Confused sea-state induced fatigue

Abstract

Marine structures are mostly exposed to mild and moderate sea-states, where the structural response is elastic. Characteristics of environmental loading are highly stochastic in nature, resulting in stress-states that might be multiaxial. This thesis attempts to identify the source and effect of these multiaxial stress-states on fatigue damage in frigate type structures.
A stress invariant based method called the Projection-by-Projection approach was adopted to estimate damage in the presence of multiaxial stress-states. This method was tested for its applicability and modified, where necessary, to better cope with the encountered stress-states. The design rules by the International Institute of Welding (IIW) were also used to be able to distinguish physical phenomena from methodological properties.

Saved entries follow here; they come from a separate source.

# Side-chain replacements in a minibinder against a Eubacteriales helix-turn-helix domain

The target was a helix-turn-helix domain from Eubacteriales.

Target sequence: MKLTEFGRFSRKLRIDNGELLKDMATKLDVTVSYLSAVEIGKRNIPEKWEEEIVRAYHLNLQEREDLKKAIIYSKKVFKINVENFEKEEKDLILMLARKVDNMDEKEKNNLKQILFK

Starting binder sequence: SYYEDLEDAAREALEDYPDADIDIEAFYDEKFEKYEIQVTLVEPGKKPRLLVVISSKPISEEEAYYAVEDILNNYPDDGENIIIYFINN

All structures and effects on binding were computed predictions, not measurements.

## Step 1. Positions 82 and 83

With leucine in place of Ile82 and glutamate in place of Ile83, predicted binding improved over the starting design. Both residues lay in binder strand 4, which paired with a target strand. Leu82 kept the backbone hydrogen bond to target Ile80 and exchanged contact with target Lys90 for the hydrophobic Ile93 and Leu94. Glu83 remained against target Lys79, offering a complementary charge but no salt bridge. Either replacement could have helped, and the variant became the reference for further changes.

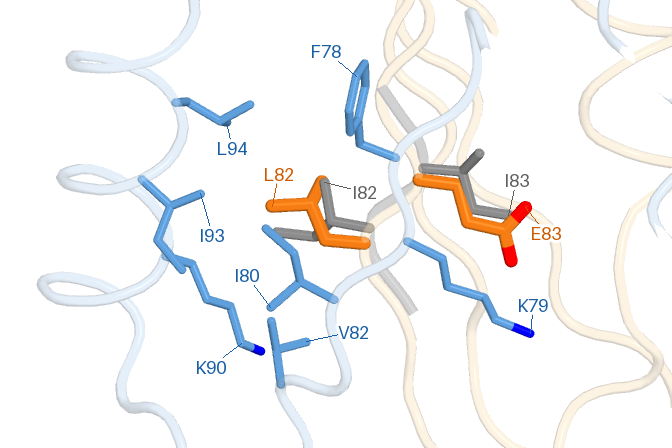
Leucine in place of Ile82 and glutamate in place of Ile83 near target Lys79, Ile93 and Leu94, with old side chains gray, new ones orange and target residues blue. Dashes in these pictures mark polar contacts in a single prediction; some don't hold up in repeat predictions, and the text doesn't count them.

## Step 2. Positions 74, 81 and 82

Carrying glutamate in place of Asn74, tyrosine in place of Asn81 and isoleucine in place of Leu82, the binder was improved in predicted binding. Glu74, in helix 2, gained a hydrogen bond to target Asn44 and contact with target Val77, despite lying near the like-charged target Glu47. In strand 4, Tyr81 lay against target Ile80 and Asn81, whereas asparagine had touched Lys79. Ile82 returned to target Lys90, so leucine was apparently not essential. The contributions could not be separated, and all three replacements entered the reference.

The available data consisted of strain measurements from the United States Coast Guard (USCG) Cutters Bertholf and Stratton. The Bertholf was equipped with the WaMoS wave radar. Measured wave data was reinforced with simulated waves to make the research independent of encountered sea-states.
It was concluded that multiaxiality is most relevant at low damage estimates (i.e.: low wave). The governing influence factor is the incoming wave direction. It was also shown that multiaxial stress-states may significantly contribute to fatigue damage (up to a factor 2, depending on the structural detail and location in the vessel) at an estimated life time of 2 · 10^{6} cycles.